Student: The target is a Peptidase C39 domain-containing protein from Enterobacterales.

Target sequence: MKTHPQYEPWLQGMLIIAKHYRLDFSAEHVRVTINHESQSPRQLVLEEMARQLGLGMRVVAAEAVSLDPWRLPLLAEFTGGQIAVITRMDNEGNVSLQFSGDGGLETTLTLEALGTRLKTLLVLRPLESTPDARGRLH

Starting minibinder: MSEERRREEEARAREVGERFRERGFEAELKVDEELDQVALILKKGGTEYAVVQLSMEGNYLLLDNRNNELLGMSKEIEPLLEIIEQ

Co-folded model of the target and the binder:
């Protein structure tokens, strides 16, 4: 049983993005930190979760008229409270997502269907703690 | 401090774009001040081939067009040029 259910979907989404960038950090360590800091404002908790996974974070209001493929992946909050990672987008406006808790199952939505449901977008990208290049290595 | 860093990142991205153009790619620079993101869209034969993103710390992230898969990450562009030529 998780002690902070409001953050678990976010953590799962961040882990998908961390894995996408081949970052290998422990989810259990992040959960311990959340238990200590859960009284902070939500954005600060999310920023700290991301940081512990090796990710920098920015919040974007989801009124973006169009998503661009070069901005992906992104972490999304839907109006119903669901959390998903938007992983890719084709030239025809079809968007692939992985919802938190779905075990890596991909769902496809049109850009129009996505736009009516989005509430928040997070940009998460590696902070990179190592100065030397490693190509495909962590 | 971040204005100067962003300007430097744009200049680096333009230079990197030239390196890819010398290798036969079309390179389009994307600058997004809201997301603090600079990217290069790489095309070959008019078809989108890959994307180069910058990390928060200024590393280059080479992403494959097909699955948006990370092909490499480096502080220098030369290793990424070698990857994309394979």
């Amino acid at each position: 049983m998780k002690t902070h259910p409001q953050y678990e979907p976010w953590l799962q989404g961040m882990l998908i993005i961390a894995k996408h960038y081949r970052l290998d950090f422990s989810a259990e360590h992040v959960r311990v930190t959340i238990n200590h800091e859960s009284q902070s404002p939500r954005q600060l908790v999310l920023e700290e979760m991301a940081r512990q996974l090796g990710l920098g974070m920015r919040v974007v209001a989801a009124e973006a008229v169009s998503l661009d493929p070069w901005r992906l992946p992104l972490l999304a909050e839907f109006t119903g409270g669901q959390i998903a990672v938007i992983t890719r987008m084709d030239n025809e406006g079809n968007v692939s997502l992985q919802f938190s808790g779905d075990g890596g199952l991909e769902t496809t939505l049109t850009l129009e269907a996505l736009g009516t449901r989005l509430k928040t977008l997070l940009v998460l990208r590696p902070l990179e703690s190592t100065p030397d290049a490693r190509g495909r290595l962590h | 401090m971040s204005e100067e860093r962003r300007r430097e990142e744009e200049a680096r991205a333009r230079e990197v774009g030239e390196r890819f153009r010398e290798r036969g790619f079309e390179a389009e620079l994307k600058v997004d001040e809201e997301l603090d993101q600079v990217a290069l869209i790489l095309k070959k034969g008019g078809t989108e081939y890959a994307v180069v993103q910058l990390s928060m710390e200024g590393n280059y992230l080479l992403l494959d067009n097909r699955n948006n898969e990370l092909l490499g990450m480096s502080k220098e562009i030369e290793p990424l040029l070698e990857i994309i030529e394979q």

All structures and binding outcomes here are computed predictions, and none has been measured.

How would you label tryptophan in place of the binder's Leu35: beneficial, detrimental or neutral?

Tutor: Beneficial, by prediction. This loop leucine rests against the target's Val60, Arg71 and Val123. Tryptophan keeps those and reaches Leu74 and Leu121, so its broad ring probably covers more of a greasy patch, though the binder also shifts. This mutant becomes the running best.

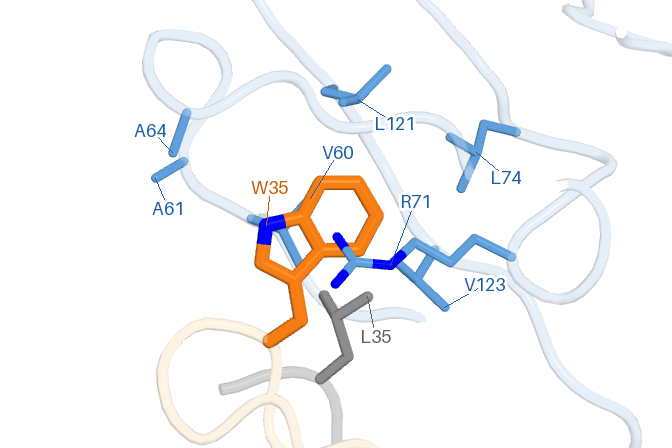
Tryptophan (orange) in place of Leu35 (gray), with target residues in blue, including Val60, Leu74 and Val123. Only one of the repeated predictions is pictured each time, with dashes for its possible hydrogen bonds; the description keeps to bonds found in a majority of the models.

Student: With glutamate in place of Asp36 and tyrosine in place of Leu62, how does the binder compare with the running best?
---
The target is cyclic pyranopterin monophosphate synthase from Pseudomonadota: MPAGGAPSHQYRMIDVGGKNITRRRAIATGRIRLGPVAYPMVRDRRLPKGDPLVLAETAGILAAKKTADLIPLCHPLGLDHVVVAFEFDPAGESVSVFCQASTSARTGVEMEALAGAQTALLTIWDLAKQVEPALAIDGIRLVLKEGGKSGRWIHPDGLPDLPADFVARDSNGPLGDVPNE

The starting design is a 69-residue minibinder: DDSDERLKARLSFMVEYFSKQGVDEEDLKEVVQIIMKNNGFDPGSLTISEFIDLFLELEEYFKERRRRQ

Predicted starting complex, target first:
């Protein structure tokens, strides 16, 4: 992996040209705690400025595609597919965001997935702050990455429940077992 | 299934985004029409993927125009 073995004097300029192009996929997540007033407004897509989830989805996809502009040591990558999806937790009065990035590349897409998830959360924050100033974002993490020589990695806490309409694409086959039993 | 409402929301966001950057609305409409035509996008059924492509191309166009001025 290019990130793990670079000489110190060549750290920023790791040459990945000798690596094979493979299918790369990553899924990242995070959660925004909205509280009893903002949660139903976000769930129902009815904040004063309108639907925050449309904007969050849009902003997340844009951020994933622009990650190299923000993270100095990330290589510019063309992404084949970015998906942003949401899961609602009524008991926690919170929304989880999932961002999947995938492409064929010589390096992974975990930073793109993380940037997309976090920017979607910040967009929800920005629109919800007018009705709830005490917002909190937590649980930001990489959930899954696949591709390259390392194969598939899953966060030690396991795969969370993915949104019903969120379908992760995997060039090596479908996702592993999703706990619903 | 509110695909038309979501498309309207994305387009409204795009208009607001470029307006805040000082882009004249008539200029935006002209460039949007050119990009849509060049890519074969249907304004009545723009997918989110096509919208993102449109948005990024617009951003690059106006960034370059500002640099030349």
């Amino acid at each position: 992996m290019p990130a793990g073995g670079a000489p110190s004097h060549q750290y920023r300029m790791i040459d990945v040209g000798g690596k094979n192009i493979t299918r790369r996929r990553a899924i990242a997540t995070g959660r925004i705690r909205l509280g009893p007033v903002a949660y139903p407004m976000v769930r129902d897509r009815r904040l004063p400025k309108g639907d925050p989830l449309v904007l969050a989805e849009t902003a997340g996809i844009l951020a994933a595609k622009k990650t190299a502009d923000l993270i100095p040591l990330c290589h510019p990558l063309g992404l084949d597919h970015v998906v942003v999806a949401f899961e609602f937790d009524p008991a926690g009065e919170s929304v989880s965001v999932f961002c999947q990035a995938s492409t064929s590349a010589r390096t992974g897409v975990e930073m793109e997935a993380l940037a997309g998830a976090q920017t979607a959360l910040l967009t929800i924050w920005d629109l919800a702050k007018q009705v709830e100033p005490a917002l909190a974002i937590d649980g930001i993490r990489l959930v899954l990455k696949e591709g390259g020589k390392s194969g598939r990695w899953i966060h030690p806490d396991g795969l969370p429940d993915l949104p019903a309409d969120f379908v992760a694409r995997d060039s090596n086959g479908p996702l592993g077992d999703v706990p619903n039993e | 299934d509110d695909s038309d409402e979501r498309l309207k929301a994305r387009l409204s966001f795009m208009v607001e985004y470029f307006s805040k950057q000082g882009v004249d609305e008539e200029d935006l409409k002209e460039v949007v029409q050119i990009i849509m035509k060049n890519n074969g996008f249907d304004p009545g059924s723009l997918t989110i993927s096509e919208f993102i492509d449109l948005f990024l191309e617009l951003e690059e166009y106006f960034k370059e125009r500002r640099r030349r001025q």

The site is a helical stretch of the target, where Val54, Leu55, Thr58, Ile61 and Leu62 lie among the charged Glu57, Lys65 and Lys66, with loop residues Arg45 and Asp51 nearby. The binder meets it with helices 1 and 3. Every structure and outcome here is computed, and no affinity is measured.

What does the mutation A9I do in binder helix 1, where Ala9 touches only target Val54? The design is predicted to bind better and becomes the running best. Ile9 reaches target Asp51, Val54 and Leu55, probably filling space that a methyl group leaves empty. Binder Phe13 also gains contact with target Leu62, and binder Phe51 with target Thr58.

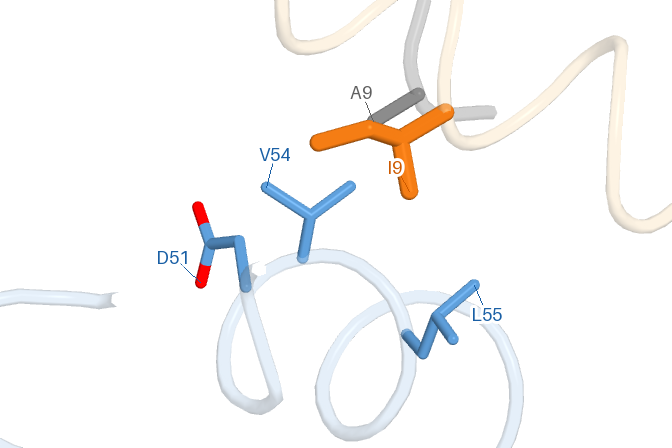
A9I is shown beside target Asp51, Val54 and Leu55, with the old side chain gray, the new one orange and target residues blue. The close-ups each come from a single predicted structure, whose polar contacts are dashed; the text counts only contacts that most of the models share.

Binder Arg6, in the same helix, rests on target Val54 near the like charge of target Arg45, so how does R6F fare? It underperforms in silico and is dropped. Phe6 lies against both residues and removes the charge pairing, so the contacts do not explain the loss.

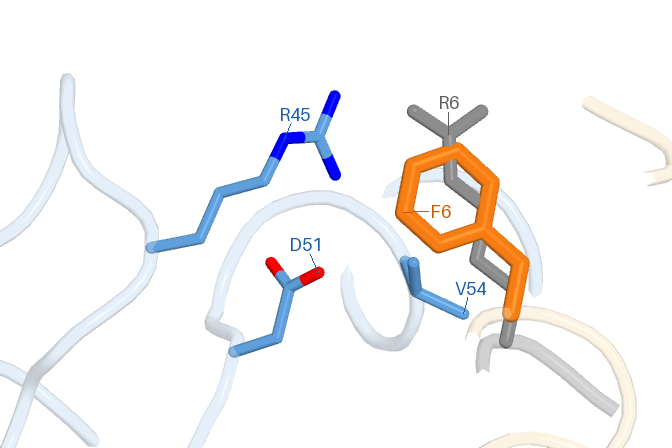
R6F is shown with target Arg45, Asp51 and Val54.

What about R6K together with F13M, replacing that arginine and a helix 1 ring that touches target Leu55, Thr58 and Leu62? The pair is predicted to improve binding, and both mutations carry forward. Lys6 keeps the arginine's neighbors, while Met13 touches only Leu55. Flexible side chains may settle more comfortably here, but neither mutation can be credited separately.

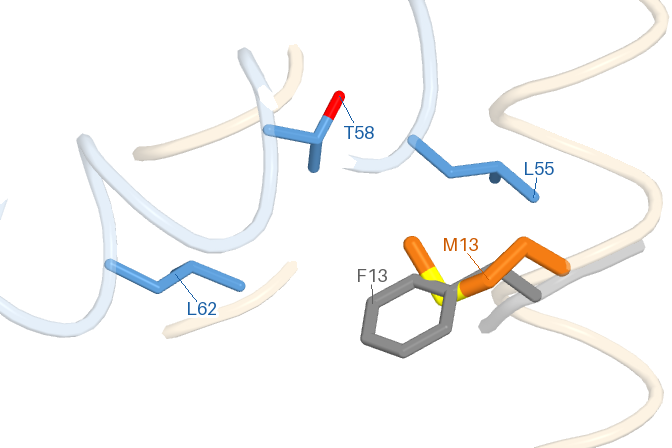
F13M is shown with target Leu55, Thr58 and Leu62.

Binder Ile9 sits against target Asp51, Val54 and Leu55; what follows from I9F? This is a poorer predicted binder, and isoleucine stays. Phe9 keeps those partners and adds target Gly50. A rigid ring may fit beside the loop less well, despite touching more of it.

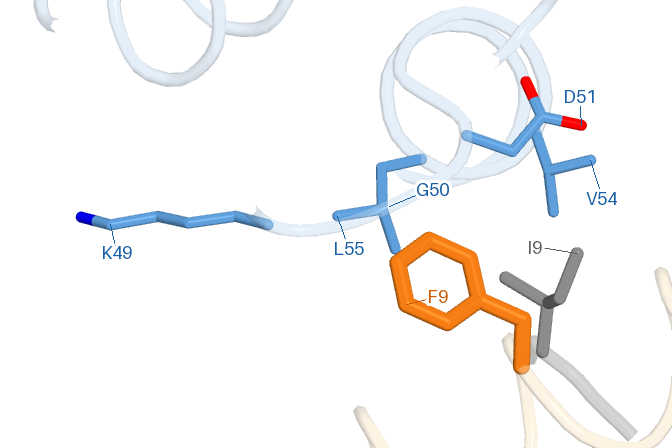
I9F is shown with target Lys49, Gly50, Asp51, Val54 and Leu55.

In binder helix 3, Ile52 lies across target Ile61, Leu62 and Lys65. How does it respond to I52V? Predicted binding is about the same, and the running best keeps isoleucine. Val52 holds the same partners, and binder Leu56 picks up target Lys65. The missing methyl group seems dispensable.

» **Required action**
The response should be the listing above, limited to the lines between the one holding "Student: The target" and the one holding "Co-folded model of", inclusive, reproduced exactly.

» **Exercise result**
Student: The target is a Peptidase C39 domain-containing protein from Enterobacterales.

Target sequence: MKTHPQYEPWLQGMLIIAKHYRLDFSAEHVRVTINHESQSPRQLVLEEMARQLGLGMRVVAAEAVSLDPWRLPLLAEFTGGQIAVITRMDNEGNVSLQFSGDGGLETTLTLEALGTRLKTLLVLRPLESTPDARGRLH

Starting minibinder: MSEERRREEEARAREVGERFRERGFEAELKVDEELDQVALILKKGGTEYAVVQLSMEGNYLLLDNRNNELLGMSKEIEPLLEIIEQ

Co-folded model of the target and the binder:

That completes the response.